At a meeting that lasted 5 hours, 48 lawmakers dissented, while some 250 backed the deal.
Members of the Social Democrats, Merkel's coalition partner, also strongly supported the agreement at their own meeting, meaning it will likely pass Friday.
Greek banks are going to reopen Monday after being closed for three weeks but there's one catch — customers can't actually withdraw money except at ATMs.
Deputy Finance Minister Dimitris Mardas says bank customers "can deposit cash, they can transfer money from one account to the other" but withdrawal restrictions will remain.

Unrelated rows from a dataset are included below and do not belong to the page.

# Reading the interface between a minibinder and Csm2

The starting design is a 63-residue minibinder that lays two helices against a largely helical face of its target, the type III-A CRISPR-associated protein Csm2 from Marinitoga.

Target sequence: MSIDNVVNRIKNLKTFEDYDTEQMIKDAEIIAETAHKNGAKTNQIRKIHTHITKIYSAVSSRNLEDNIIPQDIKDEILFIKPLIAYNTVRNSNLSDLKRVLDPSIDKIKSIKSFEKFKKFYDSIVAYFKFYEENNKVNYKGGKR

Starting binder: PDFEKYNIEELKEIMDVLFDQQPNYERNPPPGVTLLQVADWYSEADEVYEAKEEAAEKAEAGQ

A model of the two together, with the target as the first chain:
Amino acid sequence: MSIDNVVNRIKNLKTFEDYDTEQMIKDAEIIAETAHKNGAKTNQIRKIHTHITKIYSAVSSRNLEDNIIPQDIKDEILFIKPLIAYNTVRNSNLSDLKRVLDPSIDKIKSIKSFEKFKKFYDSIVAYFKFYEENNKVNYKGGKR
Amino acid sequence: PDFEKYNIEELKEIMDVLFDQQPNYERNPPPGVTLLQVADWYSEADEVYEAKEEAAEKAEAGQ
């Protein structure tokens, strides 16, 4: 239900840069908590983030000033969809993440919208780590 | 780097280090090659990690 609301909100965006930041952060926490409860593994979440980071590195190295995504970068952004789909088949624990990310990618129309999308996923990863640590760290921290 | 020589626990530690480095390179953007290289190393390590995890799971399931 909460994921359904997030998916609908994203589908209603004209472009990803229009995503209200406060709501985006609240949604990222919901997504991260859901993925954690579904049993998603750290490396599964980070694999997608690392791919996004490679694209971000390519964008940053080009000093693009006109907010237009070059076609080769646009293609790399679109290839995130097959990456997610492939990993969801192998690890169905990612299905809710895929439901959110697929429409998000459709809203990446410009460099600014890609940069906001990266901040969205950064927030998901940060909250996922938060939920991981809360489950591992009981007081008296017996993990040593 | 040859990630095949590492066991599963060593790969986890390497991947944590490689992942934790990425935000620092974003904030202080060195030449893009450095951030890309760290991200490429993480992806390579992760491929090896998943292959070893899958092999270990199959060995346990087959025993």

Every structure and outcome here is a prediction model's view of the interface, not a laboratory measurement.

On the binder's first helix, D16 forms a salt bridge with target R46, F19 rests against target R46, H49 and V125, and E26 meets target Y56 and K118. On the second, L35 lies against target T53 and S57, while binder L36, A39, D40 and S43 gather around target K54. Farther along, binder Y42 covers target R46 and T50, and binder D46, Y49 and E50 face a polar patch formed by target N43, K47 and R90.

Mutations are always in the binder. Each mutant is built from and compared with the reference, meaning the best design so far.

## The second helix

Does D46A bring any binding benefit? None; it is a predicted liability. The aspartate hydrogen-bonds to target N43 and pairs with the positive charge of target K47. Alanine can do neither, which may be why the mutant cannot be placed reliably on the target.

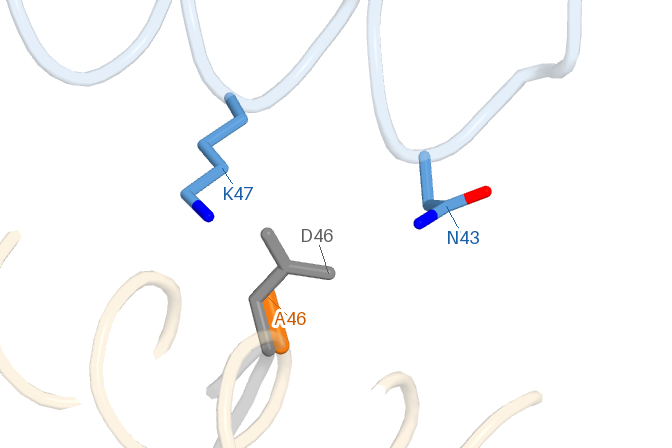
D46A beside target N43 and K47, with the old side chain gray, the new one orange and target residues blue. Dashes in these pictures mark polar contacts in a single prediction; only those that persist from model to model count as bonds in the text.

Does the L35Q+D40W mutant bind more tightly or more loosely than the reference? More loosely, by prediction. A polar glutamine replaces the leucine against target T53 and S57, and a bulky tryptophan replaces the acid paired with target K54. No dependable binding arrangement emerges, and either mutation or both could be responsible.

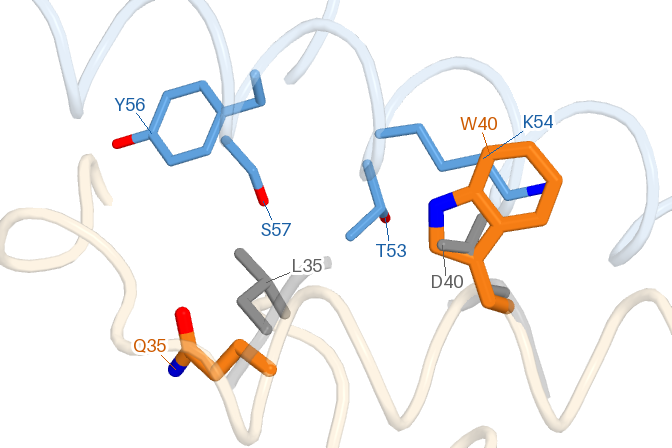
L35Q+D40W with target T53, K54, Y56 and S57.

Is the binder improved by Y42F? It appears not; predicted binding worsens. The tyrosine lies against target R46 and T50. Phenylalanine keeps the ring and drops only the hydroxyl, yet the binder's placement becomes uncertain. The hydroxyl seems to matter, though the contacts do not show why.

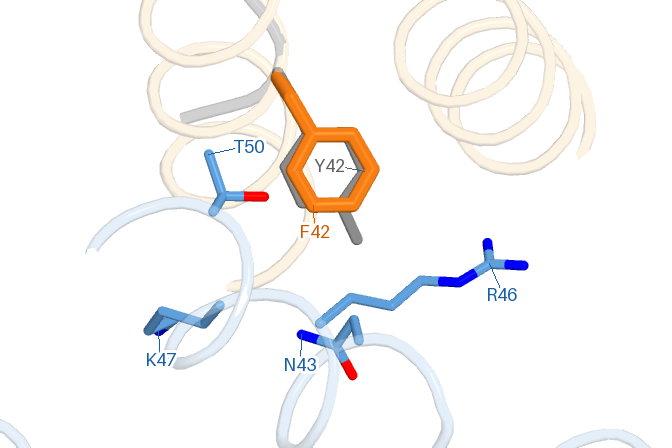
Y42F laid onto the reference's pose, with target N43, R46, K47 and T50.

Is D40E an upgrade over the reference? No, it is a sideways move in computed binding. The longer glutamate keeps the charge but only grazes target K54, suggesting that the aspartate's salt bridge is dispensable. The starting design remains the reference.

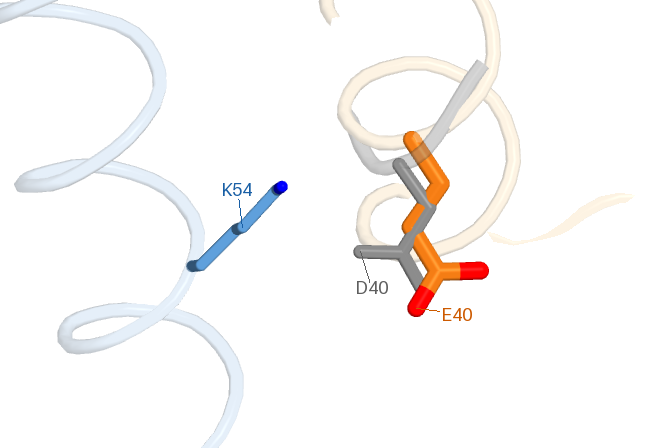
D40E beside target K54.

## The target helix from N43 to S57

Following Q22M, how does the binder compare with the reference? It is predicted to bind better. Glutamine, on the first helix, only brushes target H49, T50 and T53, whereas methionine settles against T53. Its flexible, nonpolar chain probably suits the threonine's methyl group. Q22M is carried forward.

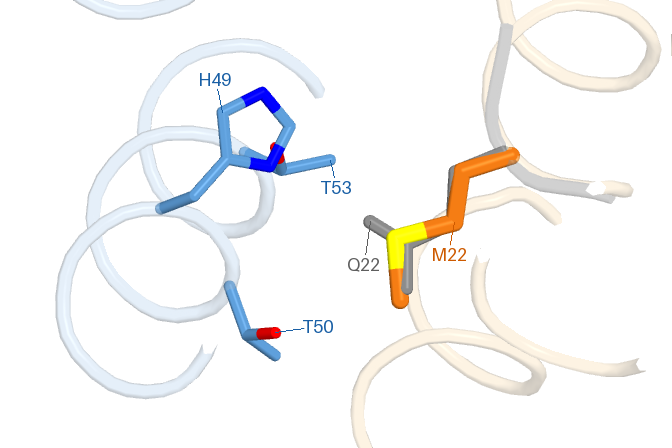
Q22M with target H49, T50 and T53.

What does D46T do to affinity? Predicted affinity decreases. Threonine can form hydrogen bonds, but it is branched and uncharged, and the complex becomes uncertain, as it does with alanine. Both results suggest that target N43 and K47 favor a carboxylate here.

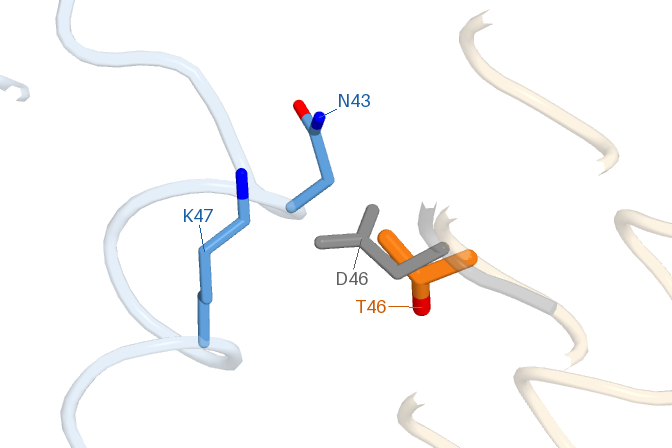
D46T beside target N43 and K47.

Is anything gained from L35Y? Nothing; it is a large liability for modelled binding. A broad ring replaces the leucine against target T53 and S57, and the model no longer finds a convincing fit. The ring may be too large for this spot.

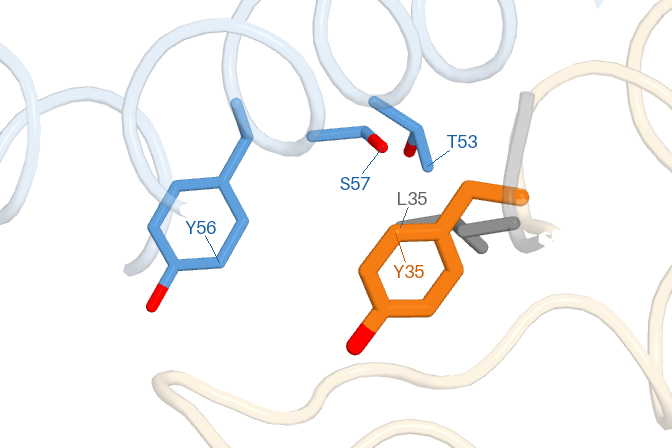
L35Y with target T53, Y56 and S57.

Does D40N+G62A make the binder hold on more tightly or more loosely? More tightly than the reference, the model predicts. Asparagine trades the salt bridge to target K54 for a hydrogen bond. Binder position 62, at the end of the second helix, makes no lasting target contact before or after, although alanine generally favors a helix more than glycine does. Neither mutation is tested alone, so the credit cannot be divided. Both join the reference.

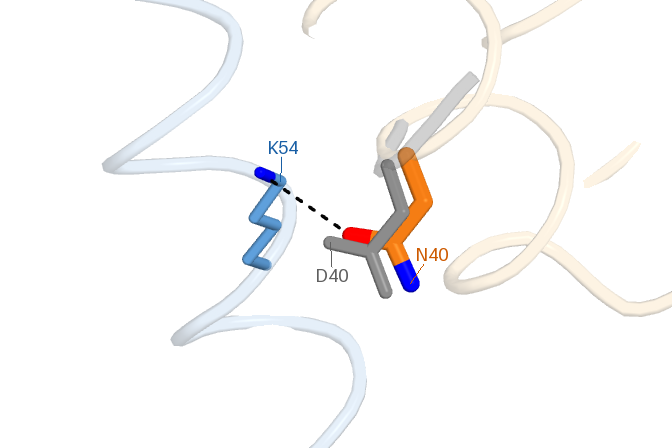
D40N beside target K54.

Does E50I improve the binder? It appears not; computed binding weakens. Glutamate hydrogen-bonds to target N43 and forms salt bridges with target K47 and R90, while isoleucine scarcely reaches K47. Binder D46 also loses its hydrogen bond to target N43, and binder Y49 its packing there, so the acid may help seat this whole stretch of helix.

Customers can still only take out 60 euros ($67) a day in cash. But Mardas says Greek authorities are working on a plan to allow people rollover access to their funds so if they don't make it to a cash machine one day, the next day they can take out 120 euros.
He promised more detailed information on the continued withdrawal restrictions over the weekend.
U.S. Treasury Secretary Jacob Lew is urging Greece's creditors to make sure the struggling country emerges from negotiations with debts it can manage.
The International Monetary Fund has already labeled Greece's debts unsustainable and called for generous debt relief.
Lew met Thursday with German Finance Minister Wolfgang Schaueble in Berlin and French Finance Minister Michel Sapin in Paris. He expressed support for the Greek debt deal, saying it restores trust between Greece and its creditors and could help keep Greece in the common euro currency.
Lew, in telephone calls with Greek Prime Minister Alexis Tsipras and Finance Minister Euclid Tsakalotos, urged the Greeks to "fully" implement the budget cuts and economic reforms they had agreed to.
The head of euro-region finance ministers, Jeroen Dijsselbloem, is seeking to ease concerns over a new financing deal for Greece.
Dijsselbloem said European Union members not using the shared euro currency would be given guarantees for contributing to a bridging loan for Greece. The move follows strong objections raised by Britain toward helping bail out a eurozone member.
The EU has 28 nations but only 19 of them, including Greece, use the euro. Greece got a bridge loan so it can make a 4.2 billion-euro ($4.6 billion) payment to the European Central Bank on Monday.
Dijsselbloem, who was meeting in Berlin with German lawmakers late Thursday, also shot down talk of continued support for a Greek euro exit by German Finance Minister Wolfgang Schaeuble.
He said: "If you reach an agreement after such long and hard talks, you have to stand behind it. And that goes for all sides."
Greece's government says the country's banks will reopen Monday after being closed for three weeks but cautioned that restrictions on withdrawals would only be lifted gradually. Deputy Finance Minister Dimitris Mardas made in the announcement Thursday evening on state-run ERT television.